Another Census Bureau study into coupled households between 2017 and 2021 reflects the dominance of married couples in domestic spaces, with opposite-sex wedded partnerships accounting for 86.8% of those surveyed. Couples who are unmarried made up 11.6% of the total.

What’s more telling about the way people live today is that this same report found that younger couples are choosing not to get married in significantly larger numbers than at any point in history. In 1968, 81.5% of adults aged between 24 and 34 lived with a spouse. By 2018, this had dropped to 40.3%. Over the same window of time, unmarried couples living together rose to 14.8%, from a marginal proportion of 0.2% half a century earlier.

But what about home-buying trends among these demographics? At the national level, Census data show that 65% of properties are owner-occupied. Meanwhile, the National Association of Realtors reported that in 2023, unmarried couples made up 9% of homebuyers. In 2024, this fell to 6%, but still represents a 46% uptick in couples who’ve never tied the knot choosing to buy a home compared with 10 years ago.

Many cite the reason behind this shift as being purely economic. Between 2012 and 2025, house prices in the U.S. have increased every quarter, according to the U.S. Federal Housing Finance Agency. Over this same period, median house prices have risen from $221,700 to more than $435,000. Over the same period, the Social Security Administration’s average wage index has increased from $44,321.67 to $69,946.57.

Combined with rising living costs and inflationary pressures, people have less money to spend and a harder time getting onto the property ladder. This means that unmarried couples have a greater incentive to buy a home together, regardless of whether they eventually plan to get married.
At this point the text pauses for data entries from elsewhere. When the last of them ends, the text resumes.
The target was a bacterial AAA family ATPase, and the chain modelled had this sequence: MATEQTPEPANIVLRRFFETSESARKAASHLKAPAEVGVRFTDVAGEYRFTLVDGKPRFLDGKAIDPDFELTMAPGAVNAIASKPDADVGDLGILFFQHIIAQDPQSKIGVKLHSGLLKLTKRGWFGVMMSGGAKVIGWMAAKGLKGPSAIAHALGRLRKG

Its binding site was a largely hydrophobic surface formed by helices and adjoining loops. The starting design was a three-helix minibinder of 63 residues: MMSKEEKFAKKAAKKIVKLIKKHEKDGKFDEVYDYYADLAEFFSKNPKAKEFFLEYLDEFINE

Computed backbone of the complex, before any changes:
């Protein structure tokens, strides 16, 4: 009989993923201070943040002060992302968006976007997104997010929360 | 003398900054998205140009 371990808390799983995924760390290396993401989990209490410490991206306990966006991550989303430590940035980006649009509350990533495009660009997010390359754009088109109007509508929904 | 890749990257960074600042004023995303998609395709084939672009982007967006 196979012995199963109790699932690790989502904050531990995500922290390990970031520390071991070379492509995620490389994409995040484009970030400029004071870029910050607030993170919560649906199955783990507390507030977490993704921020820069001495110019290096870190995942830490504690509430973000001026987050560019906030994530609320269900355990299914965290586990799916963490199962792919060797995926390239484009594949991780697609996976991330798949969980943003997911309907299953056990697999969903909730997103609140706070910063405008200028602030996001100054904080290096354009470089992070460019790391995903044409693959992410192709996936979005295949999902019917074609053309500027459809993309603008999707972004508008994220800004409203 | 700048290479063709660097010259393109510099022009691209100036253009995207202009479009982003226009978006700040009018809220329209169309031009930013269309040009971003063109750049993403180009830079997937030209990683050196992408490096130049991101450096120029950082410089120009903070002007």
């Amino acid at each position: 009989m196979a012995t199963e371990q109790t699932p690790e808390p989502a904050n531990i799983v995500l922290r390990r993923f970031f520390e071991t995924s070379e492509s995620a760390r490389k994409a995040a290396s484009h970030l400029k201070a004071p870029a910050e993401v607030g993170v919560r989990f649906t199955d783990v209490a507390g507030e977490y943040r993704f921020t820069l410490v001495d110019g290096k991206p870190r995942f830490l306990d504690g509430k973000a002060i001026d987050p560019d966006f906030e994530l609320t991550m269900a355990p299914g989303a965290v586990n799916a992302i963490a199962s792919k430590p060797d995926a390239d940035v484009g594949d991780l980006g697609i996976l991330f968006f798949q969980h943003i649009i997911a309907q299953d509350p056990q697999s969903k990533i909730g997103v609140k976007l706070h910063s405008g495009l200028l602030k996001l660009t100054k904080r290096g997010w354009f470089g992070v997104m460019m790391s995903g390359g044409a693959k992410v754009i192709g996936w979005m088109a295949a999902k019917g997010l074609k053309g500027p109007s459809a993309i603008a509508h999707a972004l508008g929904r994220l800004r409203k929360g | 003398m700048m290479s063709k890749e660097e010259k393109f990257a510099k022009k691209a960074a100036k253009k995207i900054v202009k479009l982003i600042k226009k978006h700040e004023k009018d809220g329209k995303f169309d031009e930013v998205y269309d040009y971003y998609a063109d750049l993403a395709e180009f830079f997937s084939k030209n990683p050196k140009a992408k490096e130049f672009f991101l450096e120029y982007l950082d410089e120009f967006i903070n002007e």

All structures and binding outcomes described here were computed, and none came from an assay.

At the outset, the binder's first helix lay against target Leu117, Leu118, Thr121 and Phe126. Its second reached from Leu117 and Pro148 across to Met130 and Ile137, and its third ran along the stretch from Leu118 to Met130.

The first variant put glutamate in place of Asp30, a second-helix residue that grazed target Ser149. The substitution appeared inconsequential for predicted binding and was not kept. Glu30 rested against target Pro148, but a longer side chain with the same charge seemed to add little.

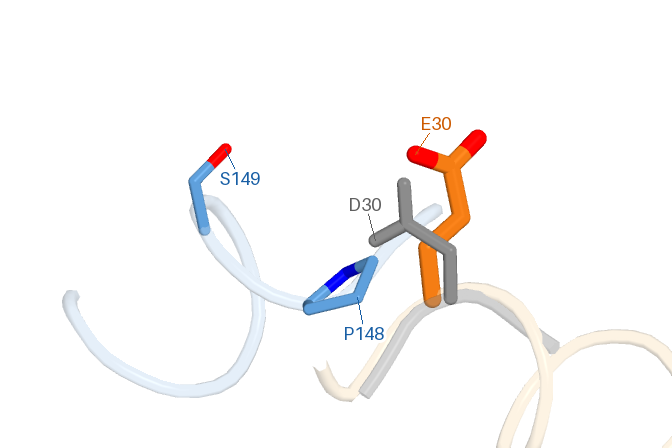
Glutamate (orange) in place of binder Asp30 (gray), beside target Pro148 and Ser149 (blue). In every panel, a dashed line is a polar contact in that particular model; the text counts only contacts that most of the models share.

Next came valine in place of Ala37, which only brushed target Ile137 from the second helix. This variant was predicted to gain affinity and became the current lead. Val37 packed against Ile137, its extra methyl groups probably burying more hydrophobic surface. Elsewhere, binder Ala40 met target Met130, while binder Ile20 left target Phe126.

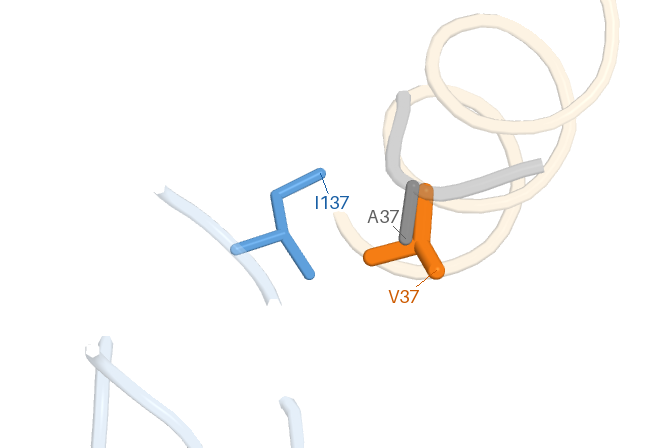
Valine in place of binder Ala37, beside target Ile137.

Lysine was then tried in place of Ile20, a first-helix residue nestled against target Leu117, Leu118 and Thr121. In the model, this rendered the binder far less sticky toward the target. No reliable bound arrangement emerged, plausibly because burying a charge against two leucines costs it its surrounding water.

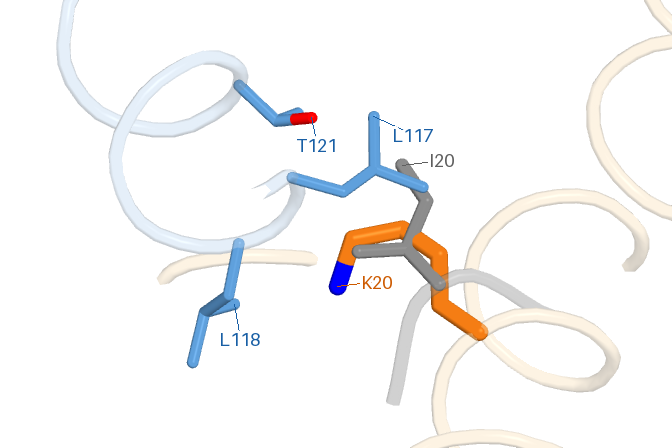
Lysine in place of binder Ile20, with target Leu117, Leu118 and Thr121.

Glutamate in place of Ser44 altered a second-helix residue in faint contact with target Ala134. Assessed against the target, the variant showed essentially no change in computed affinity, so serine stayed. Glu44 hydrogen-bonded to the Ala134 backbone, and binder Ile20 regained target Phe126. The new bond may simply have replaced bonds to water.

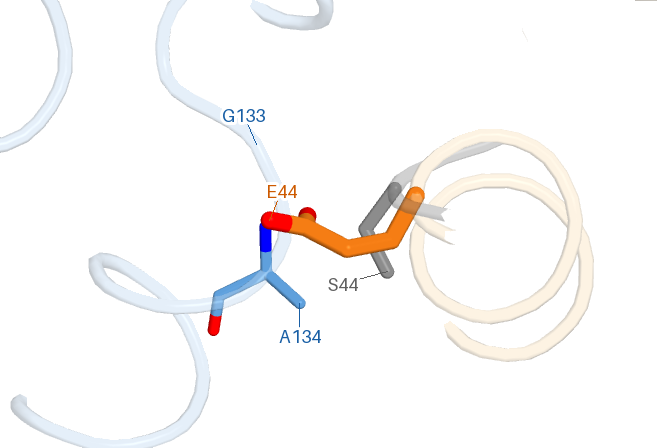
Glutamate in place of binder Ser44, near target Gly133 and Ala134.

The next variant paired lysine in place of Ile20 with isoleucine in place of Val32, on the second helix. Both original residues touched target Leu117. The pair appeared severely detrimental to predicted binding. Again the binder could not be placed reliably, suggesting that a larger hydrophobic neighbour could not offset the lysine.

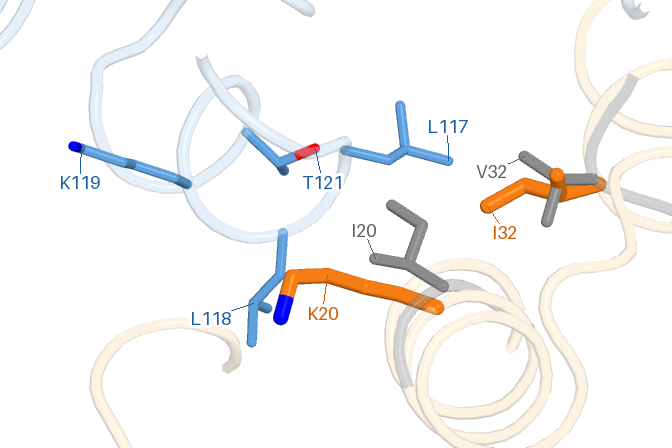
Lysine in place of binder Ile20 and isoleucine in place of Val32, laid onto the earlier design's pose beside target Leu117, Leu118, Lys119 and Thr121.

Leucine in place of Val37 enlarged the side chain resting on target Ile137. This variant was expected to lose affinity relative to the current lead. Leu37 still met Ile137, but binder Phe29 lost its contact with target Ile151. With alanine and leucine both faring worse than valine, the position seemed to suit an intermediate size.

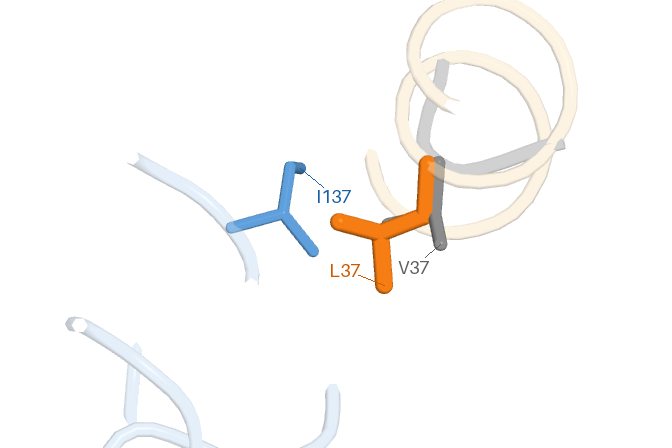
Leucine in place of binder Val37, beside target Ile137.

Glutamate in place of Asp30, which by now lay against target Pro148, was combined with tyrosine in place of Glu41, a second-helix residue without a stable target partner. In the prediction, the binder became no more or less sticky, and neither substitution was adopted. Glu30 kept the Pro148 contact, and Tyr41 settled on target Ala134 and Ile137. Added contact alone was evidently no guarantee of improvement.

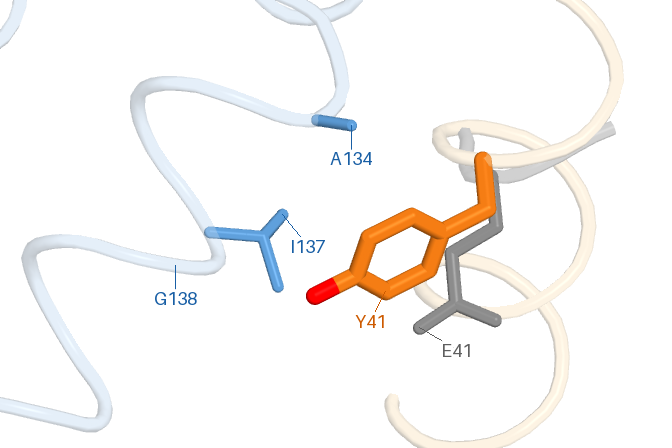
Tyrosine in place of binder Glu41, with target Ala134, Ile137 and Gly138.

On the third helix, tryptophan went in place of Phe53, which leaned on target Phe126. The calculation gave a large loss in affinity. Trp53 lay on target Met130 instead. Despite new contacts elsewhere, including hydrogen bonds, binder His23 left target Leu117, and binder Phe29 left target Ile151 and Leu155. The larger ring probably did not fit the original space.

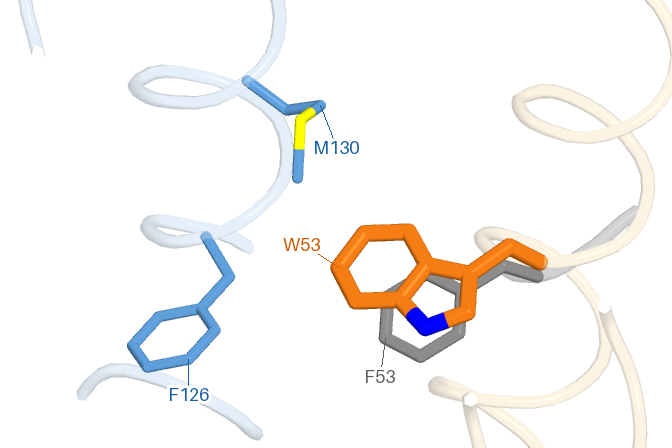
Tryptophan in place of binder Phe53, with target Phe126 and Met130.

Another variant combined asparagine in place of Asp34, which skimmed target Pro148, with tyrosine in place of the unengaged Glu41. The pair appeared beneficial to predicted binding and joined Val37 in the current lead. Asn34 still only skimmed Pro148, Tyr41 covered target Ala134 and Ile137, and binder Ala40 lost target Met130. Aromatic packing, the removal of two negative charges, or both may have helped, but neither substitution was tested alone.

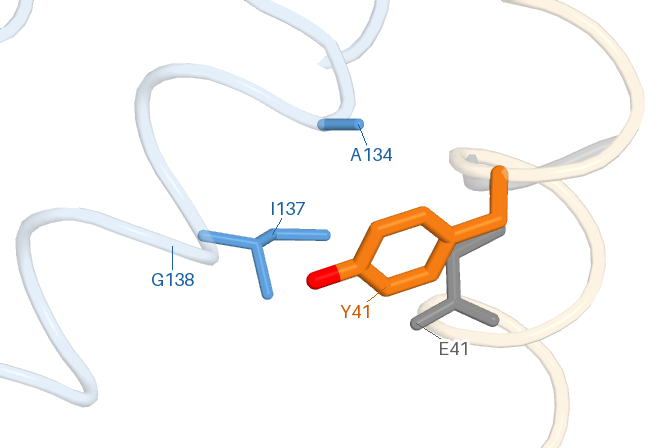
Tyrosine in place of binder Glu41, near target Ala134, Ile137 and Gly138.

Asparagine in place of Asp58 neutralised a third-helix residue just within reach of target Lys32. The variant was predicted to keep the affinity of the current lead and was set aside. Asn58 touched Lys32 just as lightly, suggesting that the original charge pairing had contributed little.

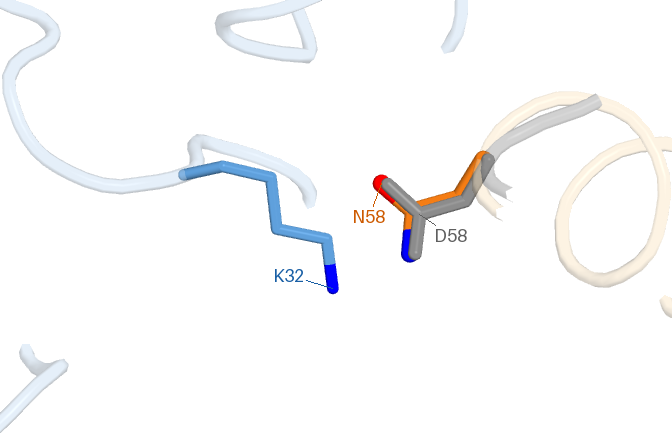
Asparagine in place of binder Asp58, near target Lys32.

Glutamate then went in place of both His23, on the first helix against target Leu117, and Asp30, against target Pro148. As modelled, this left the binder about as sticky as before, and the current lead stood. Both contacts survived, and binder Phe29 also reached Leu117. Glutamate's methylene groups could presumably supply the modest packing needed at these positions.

The spike in home purchases by unmarried couples was further catalyzed by the pandemic and the rise in remote working arrangements. It made financial and practical sense for people to buy homes with their partners during quarantines, when everyone was confined to their homes. However, while the economic issues surrounding home ownership persist, the return to normalcy post-pandemic has created friction in many households. This is where partition actions come into the equation.

The property trap

Put simply, unmarried couples that have differing ideas about what to do with a property they both own can become paralyzed by this state of affairs. An arrangement that was once amenable to both parties might not suit cohabitees indefinitely.

Breaking free of the property trap this creates is achievable via partition actions. These can lead to the forced sale of a property, with the details determined by a court, if the owners cannot agree on what to do with it. It is typically brought by the owner who wants to sell against the owner who is opposed to this decision.
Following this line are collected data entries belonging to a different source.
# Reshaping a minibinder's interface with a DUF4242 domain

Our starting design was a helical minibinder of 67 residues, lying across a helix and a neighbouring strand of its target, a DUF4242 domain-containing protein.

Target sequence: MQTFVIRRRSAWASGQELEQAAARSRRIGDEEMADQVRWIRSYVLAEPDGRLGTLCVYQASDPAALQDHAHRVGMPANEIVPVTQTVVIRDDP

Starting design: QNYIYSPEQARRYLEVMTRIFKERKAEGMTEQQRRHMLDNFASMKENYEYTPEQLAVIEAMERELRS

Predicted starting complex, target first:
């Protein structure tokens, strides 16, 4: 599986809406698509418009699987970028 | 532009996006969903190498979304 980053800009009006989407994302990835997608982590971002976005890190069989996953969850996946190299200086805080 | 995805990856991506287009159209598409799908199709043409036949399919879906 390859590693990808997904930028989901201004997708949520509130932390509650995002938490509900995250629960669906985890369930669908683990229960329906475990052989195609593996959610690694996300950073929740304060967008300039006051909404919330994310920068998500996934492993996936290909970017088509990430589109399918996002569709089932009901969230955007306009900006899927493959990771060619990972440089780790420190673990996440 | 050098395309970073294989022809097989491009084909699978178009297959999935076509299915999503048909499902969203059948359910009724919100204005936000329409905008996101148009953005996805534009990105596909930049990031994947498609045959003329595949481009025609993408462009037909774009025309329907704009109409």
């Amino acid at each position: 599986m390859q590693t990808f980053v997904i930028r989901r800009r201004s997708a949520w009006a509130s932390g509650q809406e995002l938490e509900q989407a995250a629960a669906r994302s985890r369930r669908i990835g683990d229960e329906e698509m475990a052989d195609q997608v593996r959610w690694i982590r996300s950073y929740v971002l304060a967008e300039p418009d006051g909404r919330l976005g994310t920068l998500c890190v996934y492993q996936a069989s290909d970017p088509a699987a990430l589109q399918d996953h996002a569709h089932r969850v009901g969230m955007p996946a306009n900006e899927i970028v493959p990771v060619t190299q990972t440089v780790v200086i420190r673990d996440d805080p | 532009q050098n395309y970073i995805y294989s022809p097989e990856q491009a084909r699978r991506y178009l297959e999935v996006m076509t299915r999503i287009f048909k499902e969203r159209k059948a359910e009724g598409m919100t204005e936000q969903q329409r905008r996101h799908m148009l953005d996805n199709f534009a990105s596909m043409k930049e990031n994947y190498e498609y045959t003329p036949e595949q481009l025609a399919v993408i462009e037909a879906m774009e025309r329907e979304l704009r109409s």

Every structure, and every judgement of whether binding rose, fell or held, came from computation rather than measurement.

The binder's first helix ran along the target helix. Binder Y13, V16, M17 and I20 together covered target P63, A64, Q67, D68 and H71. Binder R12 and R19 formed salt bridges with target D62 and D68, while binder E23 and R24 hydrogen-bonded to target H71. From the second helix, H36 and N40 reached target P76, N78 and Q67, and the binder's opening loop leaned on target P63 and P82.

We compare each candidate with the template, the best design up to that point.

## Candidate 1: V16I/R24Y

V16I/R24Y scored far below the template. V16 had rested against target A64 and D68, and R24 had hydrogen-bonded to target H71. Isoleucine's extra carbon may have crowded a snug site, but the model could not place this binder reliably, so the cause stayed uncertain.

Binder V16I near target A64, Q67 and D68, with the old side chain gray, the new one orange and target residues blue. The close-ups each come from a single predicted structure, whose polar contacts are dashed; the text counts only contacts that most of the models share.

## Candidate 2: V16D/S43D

In the context of unmarried couples that co-own a home, partition actions are a last resort and require the involvement of expert legal counsel. As such, it is recommended that alternatives be explored before taking this type of action.

One recommended option is to have couples draft and commit to a cohabitation agreement that clarifies what will happen to the property if circumstances change. That way, there’s an unambiguous way forward even if a couple splits. Coupled with other provisions, such as a buyout clause that guarantees the party wishing to stay rather than relocate has first refusal on acquiring a co-owned home, the forced sales associated with partition actions need not be the looming threat they initially appear.
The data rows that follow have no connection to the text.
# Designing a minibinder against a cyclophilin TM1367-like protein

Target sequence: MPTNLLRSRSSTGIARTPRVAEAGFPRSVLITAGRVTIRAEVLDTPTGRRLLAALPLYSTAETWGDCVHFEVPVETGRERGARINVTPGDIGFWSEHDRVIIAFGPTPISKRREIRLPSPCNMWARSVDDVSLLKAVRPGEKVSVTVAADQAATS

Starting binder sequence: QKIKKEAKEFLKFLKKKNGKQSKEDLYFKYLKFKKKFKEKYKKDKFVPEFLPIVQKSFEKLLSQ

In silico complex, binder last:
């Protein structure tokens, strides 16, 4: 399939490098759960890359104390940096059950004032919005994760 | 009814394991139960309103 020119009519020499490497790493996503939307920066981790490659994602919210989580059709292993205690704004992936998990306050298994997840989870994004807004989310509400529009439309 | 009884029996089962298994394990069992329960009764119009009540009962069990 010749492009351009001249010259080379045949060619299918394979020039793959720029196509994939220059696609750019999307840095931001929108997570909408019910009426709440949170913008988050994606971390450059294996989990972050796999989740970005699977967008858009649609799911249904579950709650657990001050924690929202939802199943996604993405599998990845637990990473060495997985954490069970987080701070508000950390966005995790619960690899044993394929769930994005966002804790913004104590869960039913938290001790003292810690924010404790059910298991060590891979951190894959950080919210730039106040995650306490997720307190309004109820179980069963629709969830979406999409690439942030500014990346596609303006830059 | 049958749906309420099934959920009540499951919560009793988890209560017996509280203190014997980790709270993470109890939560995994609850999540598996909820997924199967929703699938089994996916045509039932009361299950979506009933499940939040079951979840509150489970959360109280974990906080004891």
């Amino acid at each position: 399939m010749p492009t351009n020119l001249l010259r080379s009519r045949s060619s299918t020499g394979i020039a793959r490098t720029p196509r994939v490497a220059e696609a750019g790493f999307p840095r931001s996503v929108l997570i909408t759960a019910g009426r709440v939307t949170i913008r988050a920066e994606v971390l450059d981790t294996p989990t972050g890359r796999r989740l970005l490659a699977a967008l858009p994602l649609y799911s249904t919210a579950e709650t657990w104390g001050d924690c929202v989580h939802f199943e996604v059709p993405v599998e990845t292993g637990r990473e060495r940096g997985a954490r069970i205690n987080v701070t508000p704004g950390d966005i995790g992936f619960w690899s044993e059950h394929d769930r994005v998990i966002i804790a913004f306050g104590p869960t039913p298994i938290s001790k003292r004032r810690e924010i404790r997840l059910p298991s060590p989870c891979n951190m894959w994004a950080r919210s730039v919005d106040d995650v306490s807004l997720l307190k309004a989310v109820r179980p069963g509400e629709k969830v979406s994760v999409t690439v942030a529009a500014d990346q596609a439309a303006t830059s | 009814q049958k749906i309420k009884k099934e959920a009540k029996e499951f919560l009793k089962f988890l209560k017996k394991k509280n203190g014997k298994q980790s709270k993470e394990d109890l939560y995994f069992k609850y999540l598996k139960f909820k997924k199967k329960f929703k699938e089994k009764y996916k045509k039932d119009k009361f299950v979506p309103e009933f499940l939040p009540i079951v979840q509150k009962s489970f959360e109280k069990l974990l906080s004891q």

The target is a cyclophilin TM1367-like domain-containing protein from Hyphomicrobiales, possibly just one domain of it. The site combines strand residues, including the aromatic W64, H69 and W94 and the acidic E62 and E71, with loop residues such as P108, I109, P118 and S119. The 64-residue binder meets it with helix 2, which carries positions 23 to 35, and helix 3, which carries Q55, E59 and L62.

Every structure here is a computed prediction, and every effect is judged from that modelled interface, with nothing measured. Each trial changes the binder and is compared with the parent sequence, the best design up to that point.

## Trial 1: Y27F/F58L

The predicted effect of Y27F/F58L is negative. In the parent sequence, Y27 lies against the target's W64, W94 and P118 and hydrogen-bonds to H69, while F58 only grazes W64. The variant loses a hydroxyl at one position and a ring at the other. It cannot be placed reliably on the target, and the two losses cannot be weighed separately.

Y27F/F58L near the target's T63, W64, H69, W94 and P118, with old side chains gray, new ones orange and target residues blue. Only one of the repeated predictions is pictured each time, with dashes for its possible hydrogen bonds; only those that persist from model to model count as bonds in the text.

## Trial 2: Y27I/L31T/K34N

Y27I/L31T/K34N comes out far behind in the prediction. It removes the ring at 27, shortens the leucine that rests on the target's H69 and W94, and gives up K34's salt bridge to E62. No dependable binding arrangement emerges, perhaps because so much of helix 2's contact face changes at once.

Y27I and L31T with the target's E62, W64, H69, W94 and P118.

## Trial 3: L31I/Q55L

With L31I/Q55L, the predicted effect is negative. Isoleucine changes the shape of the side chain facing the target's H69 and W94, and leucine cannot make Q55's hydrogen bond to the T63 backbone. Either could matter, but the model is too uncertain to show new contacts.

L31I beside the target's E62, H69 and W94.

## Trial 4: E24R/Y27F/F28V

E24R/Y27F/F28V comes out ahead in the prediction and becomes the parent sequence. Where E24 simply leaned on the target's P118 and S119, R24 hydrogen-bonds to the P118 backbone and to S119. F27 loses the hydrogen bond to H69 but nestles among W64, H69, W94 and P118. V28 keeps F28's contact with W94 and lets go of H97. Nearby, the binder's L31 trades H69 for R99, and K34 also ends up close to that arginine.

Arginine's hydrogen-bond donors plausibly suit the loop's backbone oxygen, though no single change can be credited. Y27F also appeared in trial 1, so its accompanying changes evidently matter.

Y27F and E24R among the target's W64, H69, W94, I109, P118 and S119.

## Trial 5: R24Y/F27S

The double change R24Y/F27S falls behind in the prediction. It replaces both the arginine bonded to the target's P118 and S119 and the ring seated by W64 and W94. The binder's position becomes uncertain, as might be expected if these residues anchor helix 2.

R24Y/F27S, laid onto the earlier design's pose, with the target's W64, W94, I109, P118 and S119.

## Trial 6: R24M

The future of forced sales in US real estate

It is likely that the rise in partition actions and forced sales observed in the U.S. property market at present is a symptom of the short-term shift in property purchasing habits triggered by the pandemic. In this case, even if the number of unmarried couples buying homes together continues to rise in the years to come, we may not see the same increase in significant real estate ownership disagreements and the associated legal ramifications.

Of course, with average home prices still climbing each quarter, couples remain incentivized to buy together sooner rather than later. This makes having clear cohabitation agreements in place a sensible step to limit the likelihood of costly and emotionally painful complications later on.